It’s happened to more people than would care to admit – the dreaded toilet water splash. Maybe some toilet water splashed back up as you were doing your business, or perhaps your toilet has a particularly strong flush and some water splashed up and gave you a shock.
But what happens if toilet water splashes on you?
If clean toilet water splashes on you from your own toilet, simply dry the area. If the clean water splashed on your hands or face, you should use warm, soapy water. If the water was contaminated with fecal matter, urine, or was otherwise dirty, you should thoroughly clean with soap and water, preferably in the shower if you’re at home. If you’re splashed with toilet water at a public toilet, thoroughly clean the area with warm, soapy water and sanitizing wipes.
What Happens if You Get Toilet Water in Your Face?
Getting toilet water on your face sounds gag-worthy, but it can happen. In fact, it’s happened to me before.
I was scrubbing a toilet in my house with a strong bristled toilet brush and some toilet water flicked up and sprayed my face and around my mouth (thankfully, my mouth was closed!)
If you get toilet water on your face, immediately wash your face with warm, soapy water, rinse and pat dry.
If you get toilet water in your mouth, rinse out your mouth with mouthwash or a saline solution.
If you get toilet water in your eyes, flush your eyes out with cool, clean water directly from the faucet.

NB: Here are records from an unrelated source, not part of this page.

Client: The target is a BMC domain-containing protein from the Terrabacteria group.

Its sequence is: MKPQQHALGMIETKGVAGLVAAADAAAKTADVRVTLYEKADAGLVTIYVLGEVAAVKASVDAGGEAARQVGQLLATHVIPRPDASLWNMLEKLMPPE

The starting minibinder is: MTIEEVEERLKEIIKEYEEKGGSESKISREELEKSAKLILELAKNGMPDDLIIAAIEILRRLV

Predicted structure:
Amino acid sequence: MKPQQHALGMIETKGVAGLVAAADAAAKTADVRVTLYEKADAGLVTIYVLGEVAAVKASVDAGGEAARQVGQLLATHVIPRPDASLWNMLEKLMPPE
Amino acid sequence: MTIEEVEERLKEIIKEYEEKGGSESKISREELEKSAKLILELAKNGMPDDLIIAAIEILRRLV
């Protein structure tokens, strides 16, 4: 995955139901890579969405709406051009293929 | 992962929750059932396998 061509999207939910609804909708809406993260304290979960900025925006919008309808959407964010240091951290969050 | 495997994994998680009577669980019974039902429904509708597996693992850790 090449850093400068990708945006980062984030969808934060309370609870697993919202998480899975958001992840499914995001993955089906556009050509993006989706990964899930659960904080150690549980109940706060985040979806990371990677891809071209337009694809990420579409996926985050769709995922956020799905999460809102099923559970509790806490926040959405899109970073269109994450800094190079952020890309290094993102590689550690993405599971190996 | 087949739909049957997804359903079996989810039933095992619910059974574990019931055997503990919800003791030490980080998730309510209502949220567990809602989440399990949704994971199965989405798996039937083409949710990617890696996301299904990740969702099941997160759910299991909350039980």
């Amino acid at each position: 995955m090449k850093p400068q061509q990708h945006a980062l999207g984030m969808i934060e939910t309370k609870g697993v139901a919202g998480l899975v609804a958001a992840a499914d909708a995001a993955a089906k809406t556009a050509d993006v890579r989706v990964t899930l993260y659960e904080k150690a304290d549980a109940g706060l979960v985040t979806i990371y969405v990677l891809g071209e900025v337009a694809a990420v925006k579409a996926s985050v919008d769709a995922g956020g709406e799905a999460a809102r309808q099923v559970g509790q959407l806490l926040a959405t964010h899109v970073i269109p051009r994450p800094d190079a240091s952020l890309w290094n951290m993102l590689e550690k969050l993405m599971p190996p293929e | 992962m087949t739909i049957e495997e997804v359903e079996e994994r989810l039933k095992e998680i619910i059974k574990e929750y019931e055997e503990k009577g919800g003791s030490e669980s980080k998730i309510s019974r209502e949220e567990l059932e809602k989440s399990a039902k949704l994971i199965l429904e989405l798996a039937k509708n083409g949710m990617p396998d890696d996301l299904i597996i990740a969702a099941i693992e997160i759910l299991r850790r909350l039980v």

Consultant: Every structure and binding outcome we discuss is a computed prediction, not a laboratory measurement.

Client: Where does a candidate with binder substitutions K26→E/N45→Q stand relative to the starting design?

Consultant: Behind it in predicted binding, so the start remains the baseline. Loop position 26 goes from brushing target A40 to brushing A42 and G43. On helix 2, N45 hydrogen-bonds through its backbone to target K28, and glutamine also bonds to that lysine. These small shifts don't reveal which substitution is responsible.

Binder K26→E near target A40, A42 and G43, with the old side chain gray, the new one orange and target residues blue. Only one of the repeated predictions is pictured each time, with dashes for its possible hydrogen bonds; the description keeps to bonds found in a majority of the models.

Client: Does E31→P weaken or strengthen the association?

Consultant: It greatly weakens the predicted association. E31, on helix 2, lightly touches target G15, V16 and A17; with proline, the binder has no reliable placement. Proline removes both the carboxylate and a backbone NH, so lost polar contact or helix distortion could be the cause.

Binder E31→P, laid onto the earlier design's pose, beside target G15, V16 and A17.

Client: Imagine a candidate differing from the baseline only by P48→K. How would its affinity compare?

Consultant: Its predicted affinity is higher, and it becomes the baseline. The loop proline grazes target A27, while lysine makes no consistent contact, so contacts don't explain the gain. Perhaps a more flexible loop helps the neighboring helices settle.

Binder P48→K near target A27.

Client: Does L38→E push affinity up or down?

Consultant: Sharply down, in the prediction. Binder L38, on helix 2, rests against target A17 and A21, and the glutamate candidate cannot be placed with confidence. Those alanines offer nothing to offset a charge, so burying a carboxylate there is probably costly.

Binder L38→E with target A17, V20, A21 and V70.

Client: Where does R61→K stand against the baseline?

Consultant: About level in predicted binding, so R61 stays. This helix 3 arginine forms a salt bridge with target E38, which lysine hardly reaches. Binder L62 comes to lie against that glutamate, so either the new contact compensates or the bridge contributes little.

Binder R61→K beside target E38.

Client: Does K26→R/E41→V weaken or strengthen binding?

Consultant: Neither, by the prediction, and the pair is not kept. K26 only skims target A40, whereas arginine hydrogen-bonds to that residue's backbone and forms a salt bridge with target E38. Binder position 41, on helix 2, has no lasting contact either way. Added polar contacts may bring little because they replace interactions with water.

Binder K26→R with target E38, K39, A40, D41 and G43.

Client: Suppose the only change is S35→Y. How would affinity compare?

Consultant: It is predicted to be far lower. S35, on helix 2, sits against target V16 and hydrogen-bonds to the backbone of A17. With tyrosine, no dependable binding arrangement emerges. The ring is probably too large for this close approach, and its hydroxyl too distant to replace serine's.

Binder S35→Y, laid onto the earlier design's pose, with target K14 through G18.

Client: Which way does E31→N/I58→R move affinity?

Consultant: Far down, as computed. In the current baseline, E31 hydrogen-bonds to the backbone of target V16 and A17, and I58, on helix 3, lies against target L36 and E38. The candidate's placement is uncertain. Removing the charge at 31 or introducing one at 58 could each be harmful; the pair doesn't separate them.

Because your eyes are prone to infections, keep watch for any signs of infection and if so, see your health care professional.
If the toilet water was contaminated with fecal matter when it splashed in your face, eyes, or mouth, rinse as above and contact your health care provider as, according to WebMD, toilets can harbor a number of bugs, including:
- E. coli
- Hepatitis A
What Happens If You Put Your Hand in Toilet Water?
The most likely reason you’d be putting your hand in toilet water is that you dropped your phone in there.
Don’t worry, it’s happened to the best of us. Let’s just hope, for both your sake and the sake of your phone, that the water was clean.
If you have to put your hand in toilet water, make sure to thoroughly wash your hands with warm, soapy water.
The infographic below from Creaky Joints outlines how to properly wash your hands.
Can Toilet Water Make You Sick?
Toilet water can contain a number of harmful bacteria, as mentioned above, including streptococcus, staphylococcus, and E.Coli to name a few.
However, if you maintain proper hygiene and wash thoroughly after being splashed with toilet water and have a healthy immune system, a small splash of toilet water should not make you sick.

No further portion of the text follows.